All legitimate questions, of course, but when T-Bonz came out of his fuzzy headedness and looked around, he was more concerned about there being only *two* Mmmmmm’s on the rock below, and not the three he left there. “WHERE’S VERDI IMBECILES???” he roared to the remaining Mmmmmm’s Cherry and Berry below, who began to quake upon seeing their master up and about again.

“How dare you speak to an Mmmmmm in that tone?” the surprised Mossman then exclaimed, not as a reproving remark but just one of disbelief. “Why?” T-Bonz asked gruffly, turning back to the moss man. “How do you treat them? Like princes and princesses?”

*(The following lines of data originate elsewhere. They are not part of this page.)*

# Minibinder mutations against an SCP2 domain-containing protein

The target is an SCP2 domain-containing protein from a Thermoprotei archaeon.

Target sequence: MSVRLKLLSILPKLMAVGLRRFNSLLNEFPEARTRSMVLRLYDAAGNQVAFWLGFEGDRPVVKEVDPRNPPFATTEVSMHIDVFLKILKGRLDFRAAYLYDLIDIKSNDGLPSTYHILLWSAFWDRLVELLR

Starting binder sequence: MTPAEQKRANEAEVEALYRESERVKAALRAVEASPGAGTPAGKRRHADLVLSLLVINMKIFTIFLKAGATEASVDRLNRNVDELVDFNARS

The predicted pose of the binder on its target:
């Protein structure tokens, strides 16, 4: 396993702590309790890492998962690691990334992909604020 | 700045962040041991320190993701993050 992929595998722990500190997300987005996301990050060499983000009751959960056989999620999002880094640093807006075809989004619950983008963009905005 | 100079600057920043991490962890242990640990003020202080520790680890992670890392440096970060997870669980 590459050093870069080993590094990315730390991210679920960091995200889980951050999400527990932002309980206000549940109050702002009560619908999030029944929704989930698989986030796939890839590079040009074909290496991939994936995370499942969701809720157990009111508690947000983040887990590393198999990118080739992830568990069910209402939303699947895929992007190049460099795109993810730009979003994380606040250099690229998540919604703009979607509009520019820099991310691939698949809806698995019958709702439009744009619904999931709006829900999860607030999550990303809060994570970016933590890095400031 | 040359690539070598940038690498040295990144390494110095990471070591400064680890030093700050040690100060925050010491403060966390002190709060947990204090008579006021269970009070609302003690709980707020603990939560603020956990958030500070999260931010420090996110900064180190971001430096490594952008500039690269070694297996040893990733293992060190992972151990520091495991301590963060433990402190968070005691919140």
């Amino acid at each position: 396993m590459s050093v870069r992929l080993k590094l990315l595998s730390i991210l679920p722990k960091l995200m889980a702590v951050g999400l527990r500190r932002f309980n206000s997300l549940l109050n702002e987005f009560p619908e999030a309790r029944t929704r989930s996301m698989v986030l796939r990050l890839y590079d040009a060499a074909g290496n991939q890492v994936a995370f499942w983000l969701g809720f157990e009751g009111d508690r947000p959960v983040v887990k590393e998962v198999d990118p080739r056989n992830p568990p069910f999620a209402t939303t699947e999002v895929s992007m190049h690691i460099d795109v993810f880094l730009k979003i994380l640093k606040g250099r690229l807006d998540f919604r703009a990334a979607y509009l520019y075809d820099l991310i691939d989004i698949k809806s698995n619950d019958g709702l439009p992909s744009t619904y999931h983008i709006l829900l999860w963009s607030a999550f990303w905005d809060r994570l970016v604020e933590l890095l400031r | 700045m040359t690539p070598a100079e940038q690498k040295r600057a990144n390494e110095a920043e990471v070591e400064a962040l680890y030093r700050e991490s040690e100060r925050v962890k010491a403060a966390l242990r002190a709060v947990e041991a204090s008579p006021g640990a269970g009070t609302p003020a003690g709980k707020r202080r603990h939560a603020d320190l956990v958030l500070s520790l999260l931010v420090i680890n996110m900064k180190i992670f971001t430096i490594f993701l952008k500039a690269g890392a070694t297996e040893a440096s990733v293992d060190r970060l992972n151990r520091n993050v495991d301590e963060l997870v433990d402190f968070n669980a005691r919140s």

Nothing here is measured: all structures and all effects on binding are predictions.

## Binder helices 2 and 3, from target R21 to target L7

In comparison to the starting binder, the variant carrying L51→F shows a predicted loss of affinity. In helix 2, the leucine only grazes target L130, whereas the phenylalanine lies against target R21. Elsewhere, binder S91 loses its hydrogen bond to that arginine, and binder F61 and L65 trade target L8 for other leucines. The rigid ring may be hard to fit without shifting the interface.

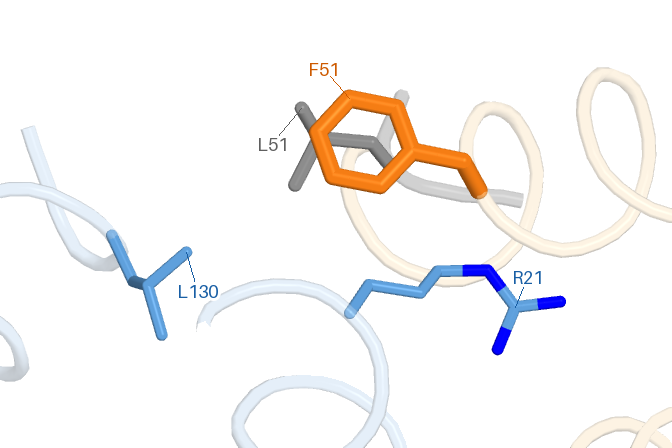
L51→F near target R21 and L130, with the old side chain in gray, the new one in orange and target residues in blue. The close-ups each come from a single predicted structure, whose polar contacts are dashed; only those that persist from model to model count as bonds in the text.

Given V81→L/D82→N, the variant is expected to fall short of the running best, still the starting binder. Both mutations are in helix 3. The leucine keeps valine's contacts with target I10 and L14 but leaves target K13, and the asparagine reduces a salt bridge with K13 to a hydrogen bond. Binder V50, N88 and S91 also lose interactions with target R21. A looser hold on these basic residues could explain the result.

“I treat them with the honor that elders should be treated, although I am not familiar with the dealings of the red strain of that species. I know the orange ones command much respect. You appear to be the master of those, but Lodi, the orange one I travel here with from, as for now, unnamed dimensions, is more my master than I his, although he wouldn’t put it that way.

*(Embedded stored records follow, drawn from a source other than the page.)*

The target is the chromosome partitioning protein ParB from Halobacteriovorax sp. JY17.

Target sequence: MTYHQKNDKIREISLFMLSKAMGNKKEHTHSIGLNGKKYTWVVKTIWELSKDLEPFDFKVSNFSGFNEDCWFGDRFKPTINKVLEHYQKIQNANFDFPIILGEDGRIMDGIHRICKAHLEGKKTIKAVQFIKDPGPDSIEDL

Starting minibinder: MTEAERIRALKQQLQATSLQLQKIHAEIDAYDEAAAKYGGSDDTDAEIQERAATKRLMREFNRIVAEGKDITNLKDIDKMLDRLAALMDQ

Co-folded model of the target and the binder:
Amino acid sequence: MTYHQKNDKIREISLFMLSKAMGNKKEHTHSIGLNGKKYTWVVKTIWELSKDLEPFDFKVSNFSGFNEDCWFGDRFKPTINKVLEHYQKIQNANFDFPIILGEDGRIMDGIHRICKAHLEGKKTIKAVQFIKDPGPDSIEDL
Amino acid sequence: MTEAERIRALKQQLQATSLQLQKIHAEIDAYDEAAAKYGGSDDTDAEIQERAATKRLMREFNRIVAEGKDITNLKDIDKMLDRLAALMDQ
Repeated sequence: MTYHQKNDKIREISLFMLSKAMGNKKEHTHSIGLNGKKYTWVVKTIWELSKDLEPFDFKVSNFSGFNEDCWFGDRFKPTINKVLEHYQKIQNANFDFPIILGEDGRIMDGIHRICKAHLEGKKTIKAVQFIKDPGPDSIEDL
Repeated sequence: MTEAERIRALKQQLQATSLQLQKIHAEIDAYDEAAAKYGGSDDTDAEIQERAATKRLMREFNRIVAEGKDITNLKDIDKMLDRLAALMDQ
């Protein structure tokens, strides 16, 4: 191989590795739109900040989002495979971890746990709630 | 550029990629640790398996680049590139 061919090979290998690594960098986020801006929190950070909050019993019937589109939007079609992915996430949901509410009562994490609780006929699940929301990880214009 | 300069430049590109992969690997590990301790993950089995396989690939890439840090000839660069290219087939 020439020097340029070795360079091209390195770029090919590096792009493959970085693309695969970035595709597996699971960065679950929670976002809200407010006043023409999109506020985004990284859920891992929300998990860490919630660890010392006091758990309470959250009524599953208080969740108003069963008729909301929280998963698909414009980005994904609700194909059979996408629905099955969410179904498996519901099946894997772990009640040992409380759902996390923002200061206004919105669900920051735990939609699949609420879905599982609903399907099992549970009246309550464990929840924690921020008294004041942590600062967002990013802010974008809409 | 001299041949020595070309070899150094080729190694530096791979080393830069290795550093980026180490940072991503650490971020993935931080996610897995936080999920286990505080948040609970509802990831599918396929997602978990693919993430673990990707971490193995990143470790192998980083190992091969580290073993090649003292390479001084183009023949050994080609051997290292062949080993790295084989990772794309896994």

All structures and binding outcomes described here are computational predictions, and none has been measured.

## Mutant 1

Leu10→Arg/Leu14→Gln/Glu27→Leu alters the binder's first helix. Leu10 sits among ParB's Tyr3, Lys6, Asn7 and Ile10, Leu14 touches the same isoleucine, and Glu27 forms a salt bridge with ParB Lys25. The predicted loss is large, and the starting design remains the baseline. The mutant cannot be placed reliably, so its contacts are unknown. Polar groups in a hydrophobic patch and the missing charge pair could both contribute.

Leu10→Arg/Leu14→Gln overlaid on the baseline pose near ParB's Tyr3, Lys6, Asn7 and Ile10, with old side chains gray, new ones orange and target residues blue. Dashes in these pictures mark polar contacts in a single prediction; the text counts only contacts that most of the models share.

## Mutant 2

“Well that’s just plain stupid,” T-Bonz retorts. “They’re just little pieces of plastic candy.”

“Are we not plastic as well?” responded Mossman thoughtfully in that loud but not-too-loud voice.

“We’re different,” T-Bonz says. “*I’m* different anyway. We are shaped like the man of the outer world. They are not.”

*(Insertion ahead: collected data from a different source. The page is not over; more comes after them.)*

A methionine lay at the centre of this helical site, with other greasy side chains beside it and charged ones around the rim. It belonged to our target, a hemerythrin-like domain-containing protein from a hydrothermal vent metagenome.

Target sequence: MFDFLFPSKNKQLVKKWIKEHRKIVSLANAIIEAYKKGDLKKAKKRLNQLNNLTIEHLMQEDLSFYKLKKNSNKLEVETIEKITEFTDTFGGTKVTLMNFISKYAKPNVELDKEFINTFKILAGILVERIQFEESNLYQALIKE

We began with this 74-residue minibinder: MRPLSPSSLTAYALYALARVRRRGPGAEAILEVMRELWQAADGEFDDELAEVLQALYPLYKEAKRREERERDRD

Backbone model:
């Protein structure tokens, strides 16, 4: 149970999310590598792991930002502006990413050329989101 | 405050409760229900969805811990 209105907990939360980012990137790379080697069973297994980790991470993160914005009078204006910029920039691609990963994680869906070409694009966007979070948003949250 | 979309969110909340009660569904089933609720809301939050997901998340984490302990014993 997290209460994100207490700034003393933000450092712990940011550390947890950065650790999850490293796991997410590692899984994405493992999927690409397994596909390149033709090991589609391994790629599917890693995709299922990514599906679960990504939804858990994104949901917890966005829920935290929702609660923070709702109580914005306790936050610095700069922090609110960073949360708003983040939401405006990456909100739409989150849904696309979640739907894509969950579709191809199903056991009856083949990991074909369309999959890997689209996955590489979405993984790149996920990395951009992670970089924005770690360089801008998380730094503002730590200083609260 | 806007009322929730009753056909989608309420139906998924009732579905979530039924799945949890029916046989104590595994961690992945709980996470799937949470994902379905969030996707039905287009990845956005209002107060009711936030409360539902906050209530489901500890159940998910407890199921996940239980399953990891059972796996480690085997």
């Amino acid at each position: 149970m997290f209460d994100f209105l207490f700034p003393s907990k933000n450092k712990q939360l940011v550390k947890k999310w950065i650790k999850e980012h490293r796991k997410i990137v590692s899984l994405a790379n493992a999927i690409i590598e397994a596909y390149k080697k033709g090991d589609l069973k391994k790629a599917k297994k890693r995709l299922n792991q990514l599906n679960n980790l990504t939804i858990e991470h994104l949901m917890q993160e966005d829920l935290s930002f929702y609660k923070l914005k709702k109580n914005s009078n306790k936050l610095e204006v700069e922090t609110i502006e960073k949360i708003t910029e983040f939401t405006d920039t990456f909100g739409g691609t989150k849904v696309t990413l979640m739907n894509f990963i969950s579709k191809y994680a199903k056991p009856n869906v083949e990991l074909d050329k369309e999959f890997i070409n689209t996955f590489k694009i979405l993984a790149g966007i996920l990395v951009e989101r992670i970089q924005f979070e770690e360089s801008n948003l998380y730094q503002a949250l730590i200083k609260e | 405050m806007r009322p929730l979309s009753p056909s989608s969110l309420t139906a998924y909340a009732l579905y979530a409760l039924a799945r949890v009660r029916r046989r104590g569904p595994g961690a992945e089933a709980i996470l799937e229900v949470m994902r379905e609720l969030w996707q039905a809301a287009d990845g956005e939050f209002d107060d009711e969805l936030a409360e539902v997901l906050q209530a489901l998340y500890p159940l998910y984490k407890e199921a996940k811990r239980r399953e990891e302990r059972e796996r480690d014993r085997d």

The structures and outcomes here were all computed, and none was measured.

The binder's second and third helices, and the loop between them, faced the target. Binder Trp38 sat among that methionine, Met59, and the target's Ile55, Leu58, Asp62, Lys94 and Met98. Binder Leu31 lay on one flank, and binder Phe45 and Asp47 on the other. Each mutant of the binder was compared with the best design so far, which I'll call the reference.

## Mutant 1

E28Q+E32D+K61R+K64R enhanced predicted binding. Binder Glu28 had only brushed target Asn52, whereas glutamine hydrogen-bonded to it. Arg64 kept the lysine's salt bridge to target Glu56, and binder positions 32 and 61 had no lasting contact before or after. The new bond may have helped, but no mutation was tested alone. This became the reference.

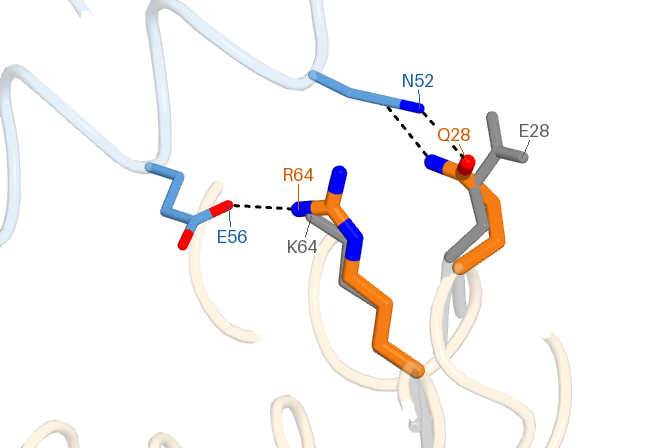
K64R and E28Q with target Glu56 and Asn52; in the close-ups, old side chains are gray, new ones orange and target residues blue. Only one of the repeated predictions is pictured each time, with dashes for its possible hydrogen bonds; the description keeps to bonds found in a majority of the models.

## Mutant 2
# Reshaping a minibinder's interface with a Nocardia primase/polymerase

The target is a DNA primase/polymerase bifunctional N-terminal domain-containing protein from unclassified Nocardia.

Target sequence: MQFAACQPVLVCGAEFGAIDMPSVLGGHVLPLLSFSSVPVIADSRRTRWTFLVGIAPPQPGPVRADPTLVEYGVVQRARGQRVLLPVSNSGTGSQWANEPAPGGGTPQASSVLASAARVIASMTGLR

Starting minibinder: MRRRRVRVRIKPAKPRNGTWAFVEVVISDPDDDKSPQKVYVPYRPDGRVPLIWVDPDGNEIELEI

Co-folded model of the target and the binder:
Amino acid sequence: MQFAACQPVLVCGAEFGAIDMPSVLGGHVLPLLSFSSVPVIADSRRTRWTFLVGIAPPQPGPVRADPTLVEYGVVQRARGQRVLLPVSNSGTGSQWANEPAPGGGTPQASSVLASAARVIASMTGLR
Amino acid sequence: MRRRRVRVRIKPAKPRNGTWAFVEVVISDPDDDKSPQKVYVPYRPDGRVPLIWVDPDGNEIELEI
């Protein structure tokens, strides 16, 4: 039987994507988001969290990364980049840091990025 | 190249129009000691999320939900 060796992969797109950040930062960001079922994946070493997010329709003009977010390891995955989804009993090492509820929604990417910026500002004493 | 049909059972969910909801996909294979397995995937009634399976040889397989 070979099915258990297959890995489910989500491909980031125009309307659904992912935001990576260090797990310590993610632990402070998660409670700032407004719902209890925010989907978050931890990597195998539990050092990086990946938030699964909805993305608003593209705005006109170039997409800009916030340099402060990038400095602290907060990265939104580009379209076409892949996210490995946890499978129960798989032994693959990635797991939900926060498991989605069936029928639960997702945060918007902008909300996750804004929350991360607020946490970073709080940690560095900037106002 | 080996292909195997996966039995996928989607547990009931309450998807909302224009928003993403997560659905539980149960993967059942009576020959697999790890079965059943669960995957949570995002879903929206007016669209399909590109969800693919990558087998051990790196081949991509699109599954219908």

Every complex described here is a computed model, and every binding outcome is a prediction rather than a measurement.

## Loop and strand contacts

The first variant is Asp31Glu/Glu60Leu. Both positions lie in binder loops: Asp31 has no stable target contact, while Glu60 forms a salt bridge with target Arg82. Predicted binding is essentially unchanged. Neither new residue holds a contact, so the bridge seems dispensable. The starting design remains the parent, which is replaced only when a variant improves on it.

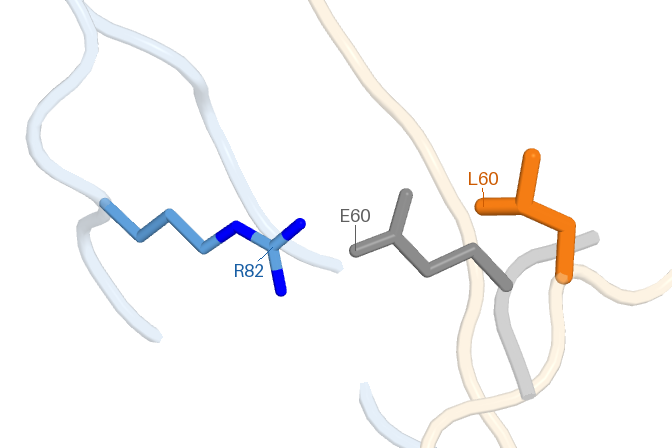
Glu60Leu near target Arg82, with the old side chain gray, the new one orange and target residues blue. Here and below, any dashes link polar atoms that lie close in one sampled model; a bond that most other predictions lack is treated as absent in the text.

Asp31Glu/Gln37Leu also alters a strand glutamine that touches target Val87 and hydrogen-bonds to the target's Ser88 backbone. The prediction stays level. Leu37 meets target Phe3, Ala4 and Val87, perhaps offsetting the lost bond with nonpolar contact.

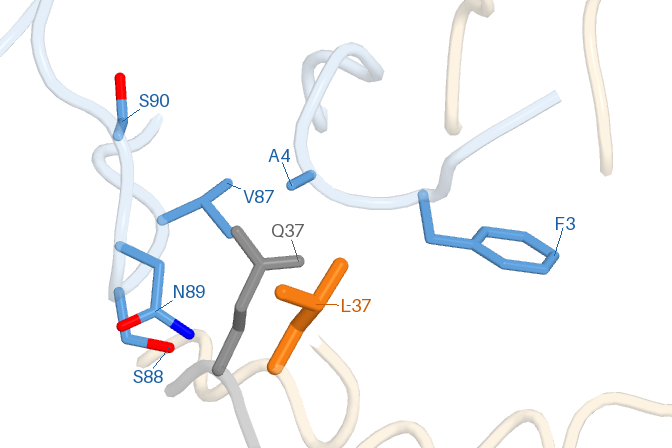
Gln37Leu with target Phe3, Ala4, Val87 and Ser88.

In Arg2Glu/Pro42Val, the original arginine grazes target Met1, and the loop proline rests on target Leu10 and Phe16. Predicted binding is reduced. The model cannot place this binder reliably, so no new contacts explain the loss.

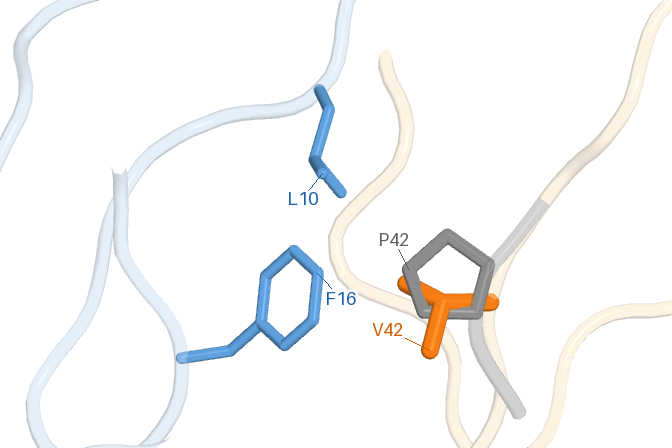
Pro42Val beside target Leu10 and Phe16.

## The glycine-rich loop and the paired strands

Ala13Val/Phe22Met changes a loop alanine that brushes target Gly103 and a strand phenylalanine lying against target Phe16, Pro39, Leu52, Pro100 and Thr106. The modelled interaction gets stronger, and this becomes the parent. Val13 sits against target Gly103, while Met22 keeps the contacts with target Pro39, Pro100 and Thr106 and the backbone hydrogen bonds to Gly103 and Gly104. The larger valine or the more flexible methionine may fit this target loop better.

“Just because they are natives of the inner world and are more distant to the shapes and forms of the exterior does not make them necessarily inferior to us, um, what did you say your name was stranger?”

“I didn’t,” T-Bonz replied. “But since you’re asking it’s T-Bonz. But I haven’t got all day to stand up here yammering about philosophy of up and down and sideways and whatnot. I gotta find that stray Mmmmmm.”

“Yes, like you T-Bonz, I do not know the whereabouts of my companion Mmmmmm, one in my case. He disappeared inside that cave your red Mmmmmm’s stand on the edge of and hasn’t returned yet, although he promised he would as soon as he could. He said something about a, um, what was it? Portal. Yes, the cave is a portal. It is called The Cave of The Alphabet, he said. Have you heard of it? Is this by chance why you are here, to also deal with this portal, whatever it is?”

“Damn you ask a lot of questions green man,” replied T-Bonz in his gruff way. He turned and jumped down from the ledge, going up to the shaking red Mmmmmm’s and demanding simply, in about as loud a voice as he could muster: “WHERE?!?”

It took all of Cherry and Berry’s balance just to remain upright, so frightened they were, but one of them managed to point toward the cave. T-Bonz understood, then.

He stomped toward the mouth of the cave but then turned back to Mossman who had followed him off the cliff. “You don’t suppose, mossy man, that they’re in there TOGETHER??? (pause). What sex did you say your little orange buddy was?”

“Male, I think,” replied Mossman. “What’s yours?”

“I dunno… female I suppose.”

But before they could follow this train of thought further to its possible, logical conclusion, Cherry and Berry were excitedly calling them back to the rock they had remained on all this time. “We found her, we found her. Verdy is here!” they shouted, waving to Mossman and T-Bonz at the mouth of the cave. “Well, at least MY problem is taken care of,” exclaimed T-Bonz, actually happy to see Verdy in the distance. “Stupid things must have just imagined she went into the cave or sumtin.”

But when T-Bonz and Mossman went back to the rock, they found a green Mmmmmm who T-Bonz definitely knew was not Verdi. Like T-Bonz, he only had one arm, while Verdy most assuredly had two.

“Who are you?” demanded T-Bonz in an unflattering voice.

“My name is Salad Bar Jack,” came the response. “And I am the last of the green Mmmmmm’s.”